Das Bun­des­gericht lässt offen, ob die Freiburg­er Recht­sprechung zum “the­o­retis­chen Einkom­men” mit Bun­desrecht vere­in­bar ist, da es das Kan­ton­s­gericht­surteil bere­its aus prozes­sualen Grün­den aufhebt. Nach hier vertreten­er Ansicht überzeugt die Freiburg­er Recht­sprechung. Betreu­ung­sun­ter­halt ist nur geschuldet, wenn das Manko des obhuts­berechtigten Eltern­teils kausal auf Kinder­be­treu­ungspflicht­en zurück­zuführen ist. In diesem Sinne hat im Urteil 5A_503/2020 vom 16.12.2020 (E. 6) auch das Bun­des­gericht entsch­ieden. Es schützte den Entscheid der Vorin­stanz, dem obhuts­berechtigten Eltern­teil Betreu­ung­sun­ter­halt zu ver­weigern, weil dieser unab­hängig von Kinder­be­treu­ungspflicht­en bere­its aus medi­zinis­chen Grün­den kein­er Arbeit nachge­hen kon­nte. Bedeu­tung hat die Freiburg­er Recht­sprechung ins­beson­dere für Kinder unver­heirateter Eltern, da dort das verbleibende Manko des obhuts­berechtigten Eltern­teils nicht über den Ehe­gat­te­nun­ter­halt aus­geglichen wer­den kann.
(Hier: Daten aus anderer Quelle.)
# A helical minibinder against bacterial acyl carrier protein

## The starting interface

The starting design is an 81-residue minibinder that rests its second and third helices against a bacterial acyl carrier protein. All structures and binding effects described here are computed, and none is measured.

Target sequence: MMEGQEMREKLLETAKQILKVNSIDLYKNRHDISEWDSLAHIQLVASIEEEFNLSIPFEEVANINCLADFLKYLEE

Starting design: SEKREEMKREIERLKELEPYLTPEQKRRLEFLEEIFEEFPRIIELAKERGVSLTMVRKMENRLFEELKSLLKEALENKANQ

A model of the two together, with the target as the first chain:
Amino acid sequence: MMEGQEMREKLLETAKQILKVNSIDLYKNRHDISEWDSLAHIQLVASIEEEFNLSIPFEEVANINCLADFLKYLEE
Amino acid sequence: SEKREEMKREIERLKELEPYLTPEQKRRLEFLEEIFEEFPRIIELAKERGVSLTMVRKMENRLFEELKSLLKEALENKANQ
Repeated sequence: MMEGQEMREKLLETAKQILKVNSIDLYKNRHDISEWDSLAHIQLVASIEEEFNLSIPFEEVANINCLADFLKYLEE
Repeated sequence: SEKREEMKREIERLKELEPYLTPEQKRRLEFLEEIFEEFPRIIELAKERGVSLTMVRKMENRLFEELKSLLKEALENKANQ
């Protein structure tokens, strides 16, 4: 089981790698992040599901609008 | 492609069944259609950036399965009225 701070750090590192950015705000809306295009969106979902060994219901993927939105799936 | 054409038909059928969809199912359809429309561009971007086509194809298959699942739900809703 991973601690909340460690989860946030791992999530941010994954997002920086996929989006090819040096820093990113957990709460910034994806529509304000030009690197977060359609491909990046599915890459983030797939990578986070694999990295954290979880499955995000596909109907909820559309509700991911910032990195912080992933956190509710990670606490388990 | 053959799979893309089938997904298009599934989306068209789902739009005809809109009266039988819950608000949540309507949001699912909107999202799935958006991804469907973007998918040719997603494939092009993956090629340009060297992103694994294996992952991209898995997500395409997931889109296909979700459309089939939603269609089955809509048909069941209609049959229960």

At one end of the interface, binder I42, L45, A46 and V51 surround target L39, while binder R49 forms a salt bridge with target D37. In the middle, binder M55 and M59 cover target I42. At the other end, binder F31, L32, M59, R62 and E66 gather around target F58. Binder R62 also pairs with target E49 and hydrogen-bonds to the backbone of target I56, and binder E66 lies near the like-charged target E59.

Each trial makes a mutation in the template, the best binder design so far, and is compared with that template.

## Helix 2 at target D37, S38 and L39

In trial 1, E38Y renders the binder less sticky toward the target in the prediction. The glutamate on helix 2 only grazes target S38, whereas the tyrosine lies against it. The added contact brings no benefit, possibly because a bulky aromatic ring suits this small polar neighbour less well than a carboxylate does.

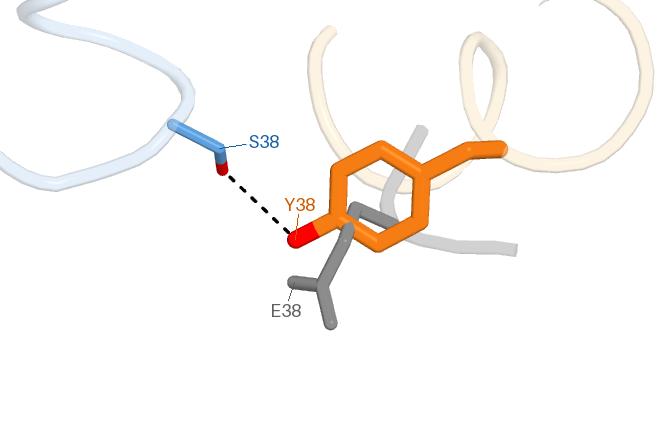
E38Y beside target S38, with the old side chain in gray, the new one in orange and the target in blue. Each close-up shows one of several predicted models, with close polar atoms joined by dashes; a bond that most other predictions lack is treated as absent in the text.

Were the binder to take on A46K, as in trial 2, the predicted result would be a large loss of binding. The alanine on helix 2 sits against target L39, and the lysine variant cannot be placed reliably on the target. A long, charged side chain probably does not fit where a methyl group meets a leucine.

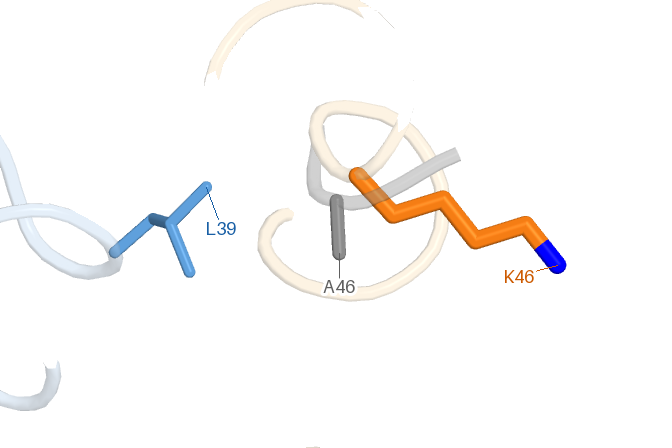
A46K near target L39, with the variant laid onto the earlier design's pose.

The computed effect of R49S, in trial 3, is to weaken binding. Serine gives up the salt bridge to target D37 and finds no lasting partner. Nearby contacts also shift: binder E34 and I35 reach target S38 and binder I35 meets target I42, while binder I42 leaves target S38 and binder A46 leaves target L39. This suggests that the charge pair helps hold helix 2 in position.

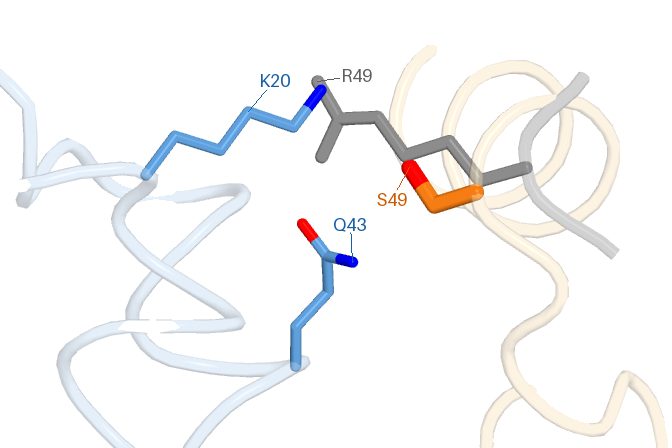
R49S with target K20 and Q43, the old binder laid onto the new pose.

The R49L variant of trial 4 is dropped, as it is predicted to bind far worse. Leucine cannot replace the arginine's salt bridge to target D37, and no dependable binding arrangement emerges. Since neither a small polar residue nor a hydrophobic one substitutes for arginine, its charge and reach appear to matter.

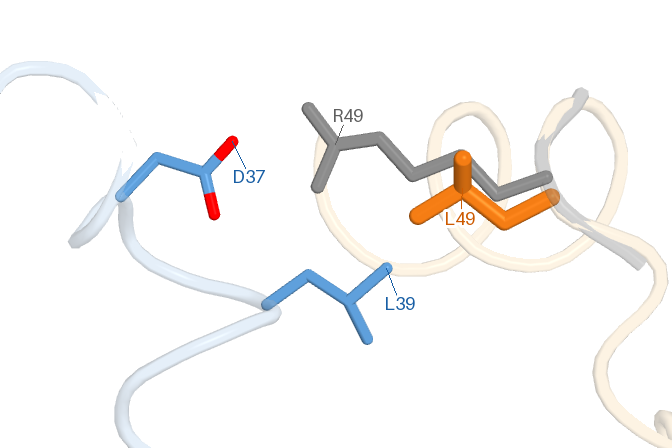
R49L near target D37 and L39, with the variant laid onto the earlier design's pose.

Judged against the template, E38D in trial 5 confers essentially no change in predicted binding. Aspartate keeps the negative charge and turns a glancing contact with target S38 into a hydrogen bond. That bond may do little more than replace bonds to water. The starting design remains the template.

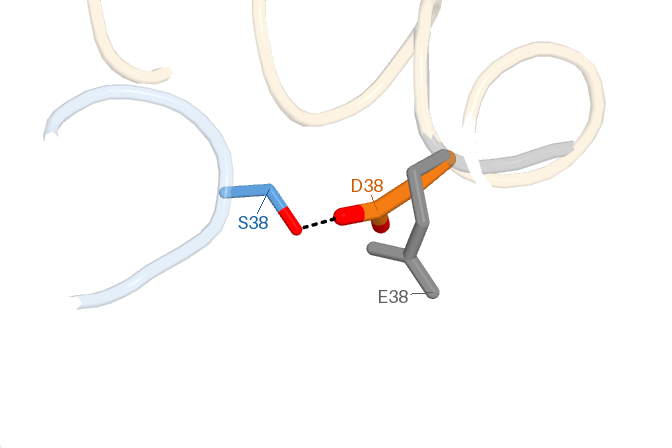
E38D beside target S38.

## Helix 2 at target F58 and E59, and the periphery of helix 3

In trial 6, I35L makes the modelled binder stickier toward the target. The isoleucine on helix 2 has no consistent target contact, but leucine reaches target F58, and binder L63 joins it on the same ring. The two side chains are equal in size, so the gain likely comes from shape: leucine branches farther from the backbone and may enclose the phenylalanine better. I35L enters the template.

Abschliessend sei in prozes­sualer Hin­sicht die Frage aufge­wor­fen, ob das Obsiegen der Beschw­erde­führerin im erstin­stan­zlichen Ver­fahren es ihr tat­säch­lich verun­möglichte, in der Beru­fungsant­wort Even­tu­al­begehren zu stellen. Das Kan­ton­s­gericht Luzern hat in einem kür­zlich pub­lizierten Leit­entscheid mit Ver­weis auf die Lehre Even­tu­al­begehren in der Beru­fungsant­wort in dieser Kon­stel­la­tion für zuläs­sig gek­lärt (LGVE 2022 II Nr. 3). Hätte das Bun­des­gericht eben­so entsch­ieden, wäre das Urteil aus prozes­sualen Grün­den nicht zu bean­standen gewe­sen und das Bun­des­gericht hätte sich zur Bun­desrecht­skon­for­mität der Freiburg­er Recht­sprechung äussern können.